“Yes,” continued Pirate Jim critically; “I don’t think he was any bigger nor you, Master Chitterlings, if as big, when he stood on the fork’stle of my ship and shot the captain o’ that East Injyman dead. We used to call him little Weevils, he was so young-like. But, bless your hearts, boys! he wa’n’t anything to Little Sammy Barlow, ez once crep’ up inter the captain’s stateroom on a Rooshin frigate, stabbed him to the heart with a jack-knife, then put on the captain’s uniform and his cocked hat, took command of the ship, and fout her hisself.”

“Wasn’t the captain’s clothes big for him?” asked B. Franklin Jenkins anxiously.

The janitor eyed young Jenkins with pained dignity.

“Didn’t I say the Rooshin captain was a small, a very small, man?
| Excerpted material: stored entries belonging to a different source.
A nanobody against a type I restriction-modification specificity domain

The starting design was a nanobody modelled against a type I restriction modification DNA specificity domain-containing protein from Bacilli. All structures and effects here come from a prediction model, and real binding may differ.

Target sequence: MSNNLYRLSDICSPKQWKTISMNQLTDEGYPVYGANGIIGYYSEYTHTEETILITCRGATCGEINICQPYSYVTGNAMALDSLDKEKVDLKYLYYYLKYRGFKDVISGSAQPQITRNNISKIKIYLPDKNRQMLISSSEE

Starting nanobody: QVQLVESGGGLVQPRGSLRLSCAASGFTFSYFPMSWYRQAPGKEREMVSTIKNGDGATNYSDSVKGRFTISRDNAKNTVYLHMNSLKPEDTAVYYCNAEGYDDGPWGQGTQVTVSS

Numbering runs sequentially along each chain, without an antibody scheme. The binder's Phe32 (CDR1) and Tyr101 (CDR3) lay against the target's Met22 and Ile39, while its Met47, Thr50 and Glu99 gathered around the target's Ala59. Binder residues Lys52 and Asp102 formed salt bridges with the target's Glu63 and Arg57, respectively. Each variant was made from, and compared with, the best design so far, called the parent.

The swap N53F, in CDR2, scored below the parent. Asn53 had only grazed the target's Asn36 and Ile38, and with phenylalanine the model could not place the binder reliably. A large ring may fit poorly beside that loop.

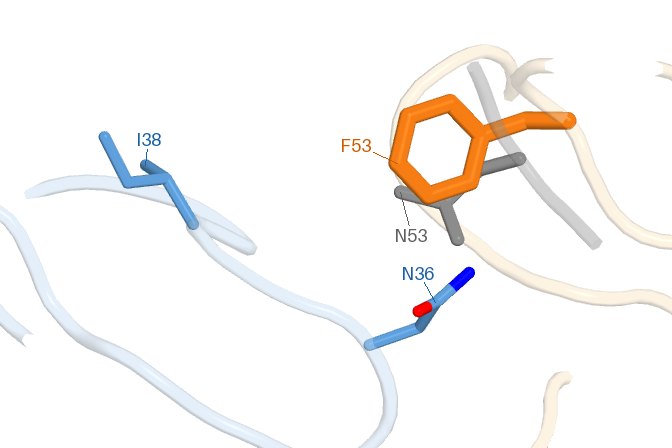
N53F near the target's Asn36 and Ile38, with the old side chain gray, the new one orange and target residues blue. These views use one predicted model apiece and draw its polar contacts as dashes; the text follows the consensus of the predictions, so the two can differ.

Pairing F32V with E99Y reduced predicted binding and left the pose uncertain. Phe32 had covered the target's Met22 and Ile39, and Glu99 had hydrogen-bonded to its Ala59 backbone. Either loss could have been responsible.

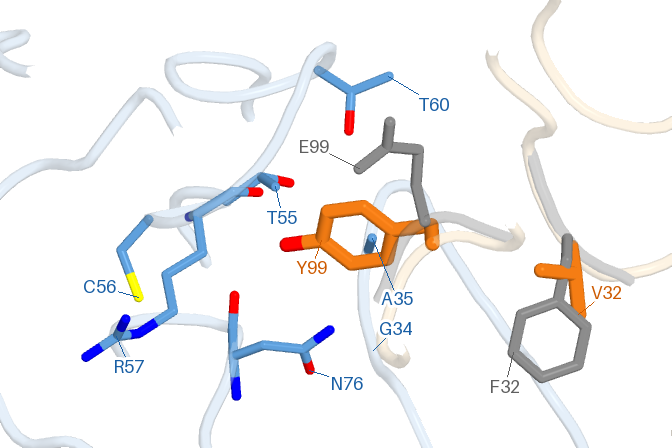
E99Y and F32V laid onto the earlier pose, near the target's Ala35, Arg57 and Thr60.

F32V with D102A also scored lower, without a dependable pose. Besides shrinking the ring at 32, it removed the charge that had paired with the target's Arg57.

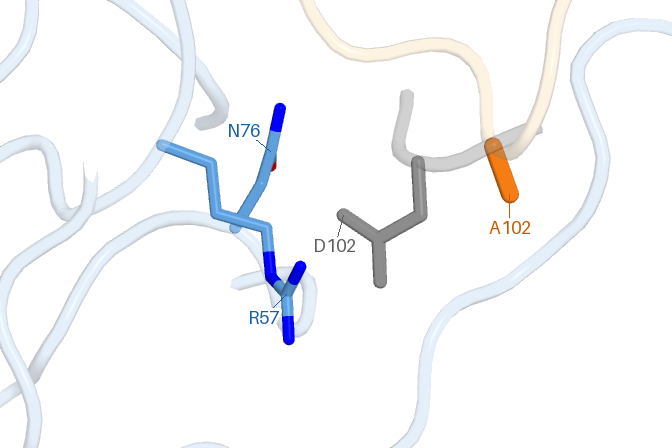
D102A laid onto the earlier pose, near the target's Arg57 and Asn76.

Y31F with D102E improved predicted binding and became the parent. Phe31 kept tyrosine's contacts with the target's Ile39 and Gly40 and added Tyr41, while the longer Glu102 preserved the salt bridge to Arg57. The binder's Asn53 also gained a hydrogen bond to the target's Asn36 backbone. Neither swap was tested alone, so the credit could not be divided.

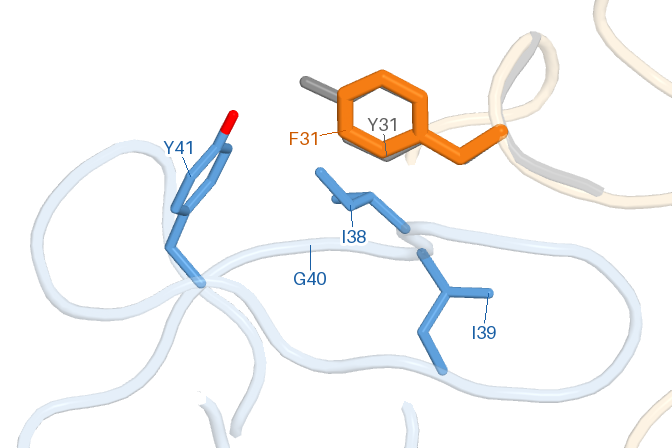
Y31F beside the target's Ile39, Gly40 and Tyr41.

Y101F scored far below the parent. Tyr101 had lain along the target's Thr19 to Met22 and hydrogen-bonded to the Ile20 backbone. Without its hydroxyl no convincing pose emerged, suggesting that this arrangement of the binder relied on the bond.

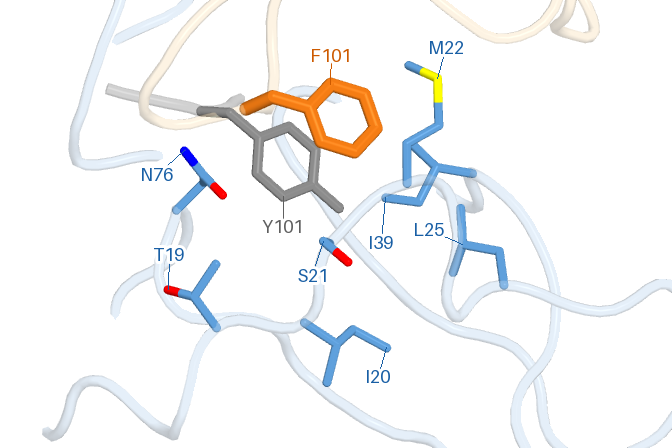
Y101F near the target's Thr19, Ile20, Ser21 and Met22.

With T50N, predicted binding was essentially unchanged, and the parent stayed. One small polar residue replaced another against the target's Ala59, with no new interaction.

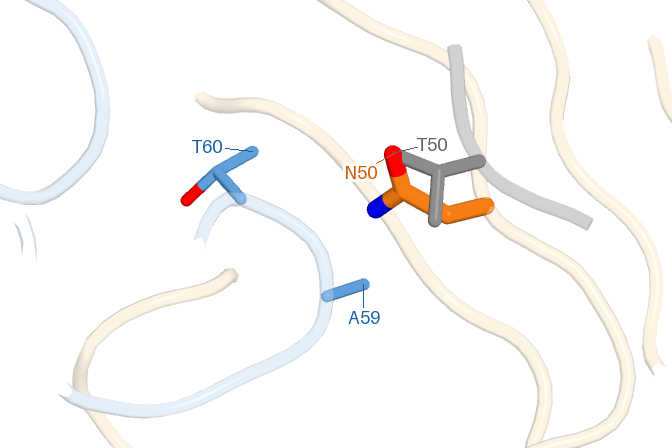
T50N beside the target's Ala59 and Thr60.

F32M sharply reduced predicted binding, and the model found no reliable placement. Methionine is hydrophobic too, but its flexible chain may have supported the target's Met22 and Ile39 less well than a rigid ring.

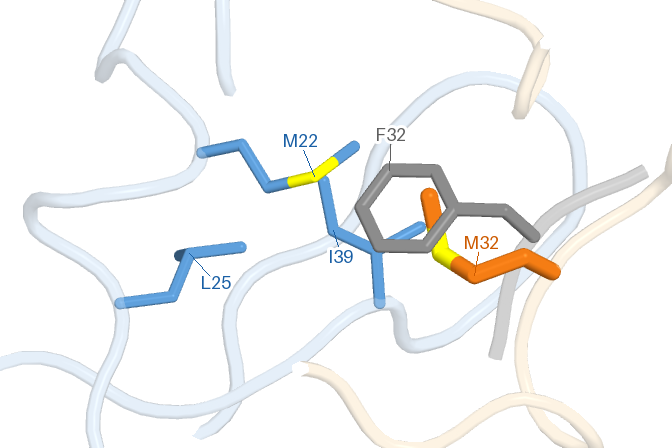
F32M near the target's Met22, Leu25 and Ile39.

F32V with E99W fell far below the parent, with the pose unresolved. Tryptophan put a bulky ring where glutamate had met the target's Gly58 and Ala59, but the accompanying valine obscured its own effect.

Rooshins is small, likewise Greeks.”

A noble enthusiasm beamed in the faces of the youthful heroes.

“Was Barlow as large as me?” asked C. F. Adams Golightly, lifting his curls from his Jove-like brow.
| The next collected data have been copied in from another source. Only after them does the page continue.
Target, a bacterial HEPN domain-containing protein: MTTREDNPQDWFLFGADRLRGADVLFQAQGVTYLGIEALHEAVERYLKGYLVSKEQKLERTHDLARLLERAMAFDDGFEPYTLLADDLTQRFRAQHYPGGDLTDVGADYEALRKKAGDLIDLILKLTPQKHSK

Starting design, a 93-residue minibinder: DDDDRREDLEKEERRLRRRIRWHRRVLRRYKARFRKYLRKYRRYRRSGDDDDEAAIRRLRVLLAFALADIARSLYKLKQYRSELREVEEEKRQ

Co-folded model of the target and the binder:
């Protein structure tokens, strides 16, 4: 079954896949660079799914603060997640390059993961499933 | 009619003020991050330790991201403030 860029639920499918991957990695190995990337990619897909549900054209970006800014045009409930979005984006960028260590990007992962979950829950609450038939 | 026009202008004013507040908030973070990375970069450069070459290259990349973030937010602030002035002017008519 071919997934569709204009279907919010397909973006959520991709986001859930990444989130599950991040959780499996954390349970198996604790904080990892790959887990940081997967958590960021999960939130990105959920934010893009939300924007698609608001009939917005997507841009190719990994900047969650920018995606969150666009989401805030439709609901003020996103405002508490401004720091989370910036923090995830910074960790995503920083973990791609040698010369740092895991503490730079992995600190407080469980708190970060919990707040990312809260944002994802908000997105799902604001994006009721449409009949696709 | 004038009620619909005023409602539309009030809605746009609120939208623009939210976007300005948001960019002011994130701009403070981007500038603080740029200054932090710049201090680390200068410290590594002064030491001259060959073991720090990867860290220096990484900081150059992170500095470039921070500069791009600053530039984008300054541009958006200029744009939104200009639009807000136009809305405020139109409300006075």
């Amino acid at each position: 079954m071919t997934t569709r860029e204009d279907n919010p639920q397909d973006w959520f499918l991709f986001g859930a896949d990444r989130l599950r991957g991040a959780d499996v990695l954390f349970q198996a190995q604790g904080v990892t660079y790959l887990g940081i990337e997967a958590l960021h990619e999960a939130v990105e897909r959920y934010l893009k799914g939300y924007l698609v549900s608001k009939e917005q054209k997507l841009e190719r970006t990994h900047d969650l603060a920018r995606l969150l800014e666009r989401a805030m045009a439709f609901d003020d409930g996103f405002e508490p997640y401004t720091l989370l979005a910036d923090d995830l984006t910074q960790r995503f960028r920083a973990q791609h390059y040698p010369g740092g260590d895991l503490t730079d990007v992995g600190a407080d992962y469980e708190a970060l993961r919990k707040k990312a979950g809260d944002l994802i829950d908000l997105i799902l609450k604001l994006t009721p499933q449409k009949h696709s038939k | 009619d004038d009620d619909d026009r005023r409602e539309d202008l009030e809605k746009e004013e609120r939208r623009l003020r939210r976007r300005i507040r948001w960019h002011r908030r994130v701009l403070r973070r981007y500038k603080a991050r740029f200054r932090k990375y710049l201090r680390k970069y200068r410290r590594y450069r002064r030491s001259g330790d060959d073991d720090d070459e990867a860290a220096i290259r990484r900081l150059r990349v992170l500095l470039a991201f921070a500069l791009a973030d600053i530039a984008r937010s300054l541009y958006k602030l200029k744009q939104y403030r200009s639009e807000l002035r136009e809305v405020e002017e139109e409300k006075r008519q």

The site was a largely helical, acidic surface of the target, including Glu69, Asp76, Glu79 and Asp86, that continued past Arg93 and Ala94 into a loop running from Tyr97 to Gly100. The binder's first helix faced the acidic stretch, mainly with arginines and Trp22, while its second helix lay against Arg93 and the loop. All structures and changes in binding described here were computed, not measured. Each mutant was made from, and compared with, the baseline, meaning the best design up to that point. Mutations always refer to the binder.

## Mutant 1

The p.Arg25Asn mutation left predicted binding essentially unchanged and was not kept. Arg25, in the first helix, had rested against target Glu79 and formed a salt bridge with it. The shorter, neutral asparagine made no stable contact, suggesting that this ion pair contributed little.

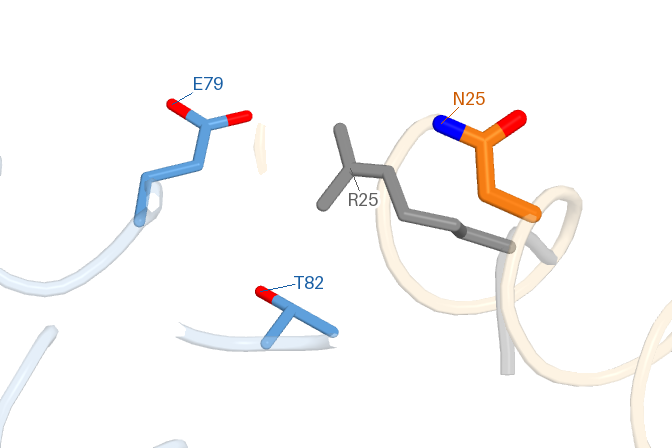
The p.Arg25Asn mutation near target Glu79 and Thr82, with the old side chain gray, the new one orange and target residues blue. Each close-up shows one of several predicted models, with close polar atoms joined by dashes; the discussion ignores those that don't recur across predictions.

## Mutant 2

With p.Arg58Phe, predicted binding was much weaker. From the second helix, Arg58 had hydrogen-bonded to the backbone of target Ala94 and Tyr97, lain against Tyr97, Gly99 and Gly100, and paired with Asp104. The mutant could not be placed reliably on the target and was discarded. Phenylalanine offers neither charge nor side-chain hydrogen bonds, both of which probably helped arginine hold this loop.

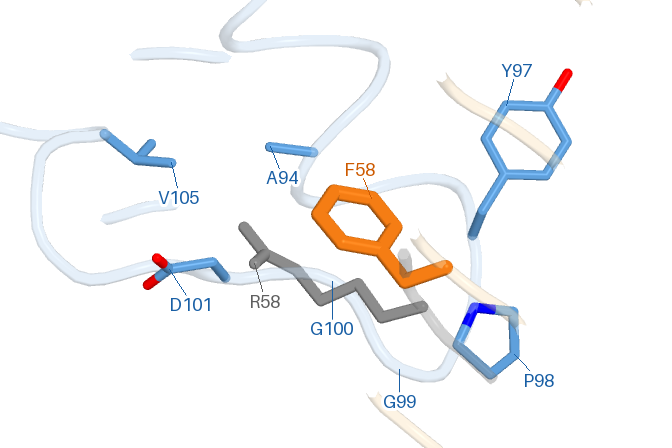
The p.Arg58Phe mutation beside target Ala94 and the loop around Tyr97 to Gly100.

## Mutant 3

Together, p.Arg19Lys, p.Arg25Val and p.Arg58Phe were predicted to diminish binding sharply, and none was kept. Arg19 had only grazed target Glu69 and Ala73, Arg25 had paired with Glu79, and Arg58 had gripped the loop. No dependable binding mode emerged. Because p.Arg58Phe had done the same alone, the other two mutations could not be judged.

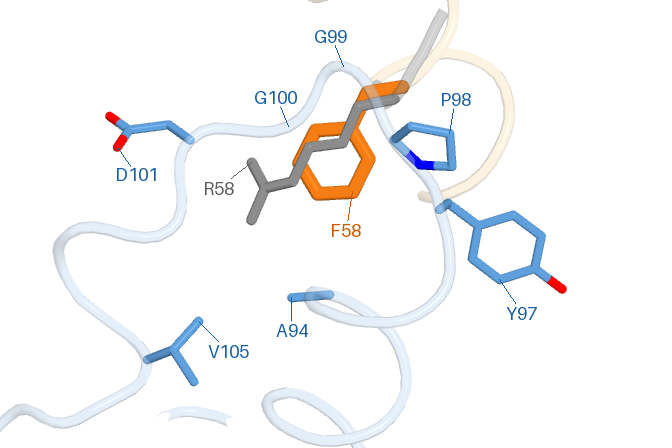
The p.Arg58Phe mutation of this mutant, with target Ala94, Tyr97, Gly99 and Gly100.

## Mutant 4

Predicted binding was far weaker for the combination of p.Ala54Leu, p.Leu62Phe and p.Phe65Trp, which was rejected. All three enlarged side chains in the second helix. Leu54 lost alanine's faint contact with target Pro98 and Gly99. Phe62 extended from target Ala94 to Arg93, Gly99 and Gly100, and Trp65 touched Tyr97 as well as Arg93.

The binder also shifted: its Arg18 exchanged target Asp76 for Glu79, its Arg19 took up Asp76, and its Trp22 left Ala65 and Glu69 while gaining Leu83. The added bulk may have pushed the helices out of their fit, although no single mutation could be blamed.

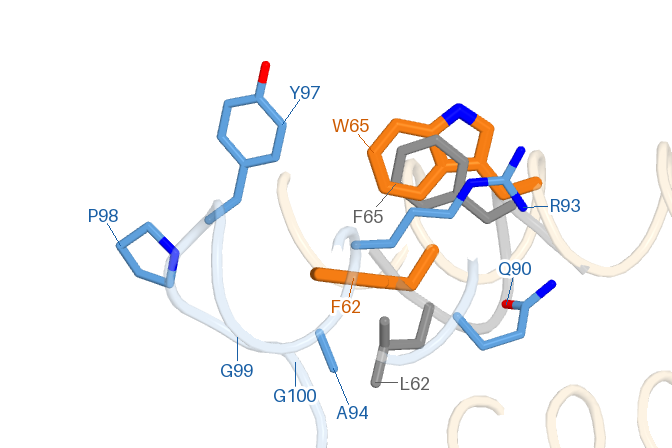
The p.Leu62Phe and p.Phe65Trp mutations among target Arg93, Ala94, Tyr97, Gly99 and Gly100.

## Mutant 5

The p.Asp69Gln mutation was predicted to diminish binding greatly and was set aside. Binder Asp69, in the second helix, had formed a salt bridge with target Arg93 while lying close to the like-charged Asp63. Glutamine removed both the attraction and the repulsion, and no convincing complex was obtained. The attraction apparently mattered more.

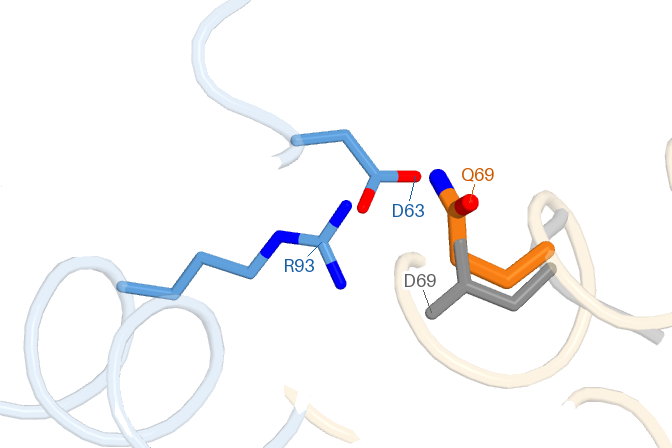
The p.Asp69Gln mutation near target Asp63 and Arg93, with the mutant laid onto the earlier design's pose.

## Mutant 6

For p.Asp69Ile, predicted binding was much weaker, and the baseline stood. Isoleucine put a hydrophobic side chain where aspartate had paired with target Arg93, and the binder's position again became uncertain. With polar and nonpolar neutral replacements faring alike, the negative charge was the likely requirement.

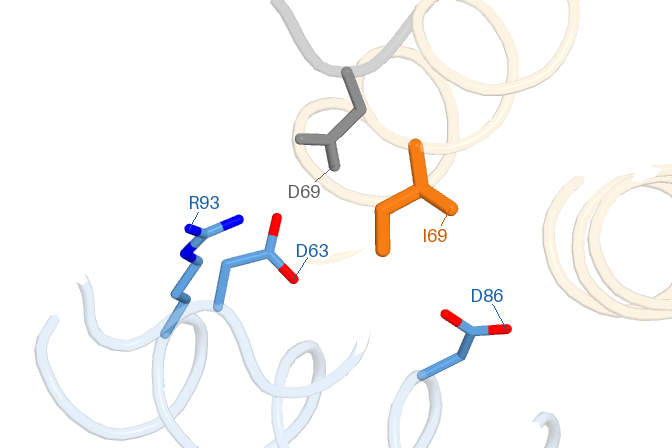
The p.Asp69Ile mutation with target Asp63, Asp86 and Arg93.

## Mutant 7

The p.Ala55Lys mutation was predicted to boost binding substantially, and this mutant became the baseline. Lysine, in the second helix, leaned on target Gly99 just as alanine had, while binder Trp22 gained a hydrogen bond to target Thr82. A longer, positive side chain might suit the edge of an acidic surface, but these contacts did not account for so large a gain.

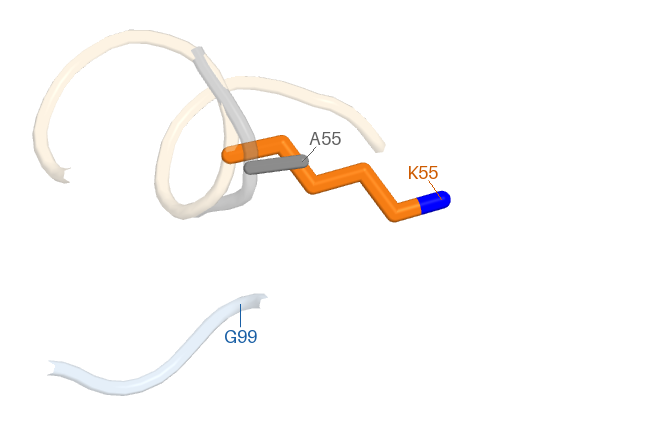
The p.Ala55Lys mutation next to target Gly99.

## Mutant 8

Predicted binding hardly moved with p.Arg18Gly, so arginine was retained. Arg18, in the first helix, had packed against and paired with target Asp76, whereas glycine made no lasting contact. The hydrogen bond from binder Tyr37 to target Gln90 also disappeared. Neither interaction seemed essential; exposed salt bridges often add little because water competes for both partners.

“Yes; but, then, he hed hed, so to speak, experiences. It was allowed that he had pizened his schoolmaster afore he went to sea. But it’s dry talking, boys.”

Golightly drew a flask from his jacket and handed it to the janitor. It was his father’s best brandy. The heart of the honest old seaman was touched.

“Bless ye, my own pirate boy!” he said in a voice suffocating with emotion.

“I’ve got some tobacco,” said the youthful Jenkins, “but it’s fine cut; I use only that now.”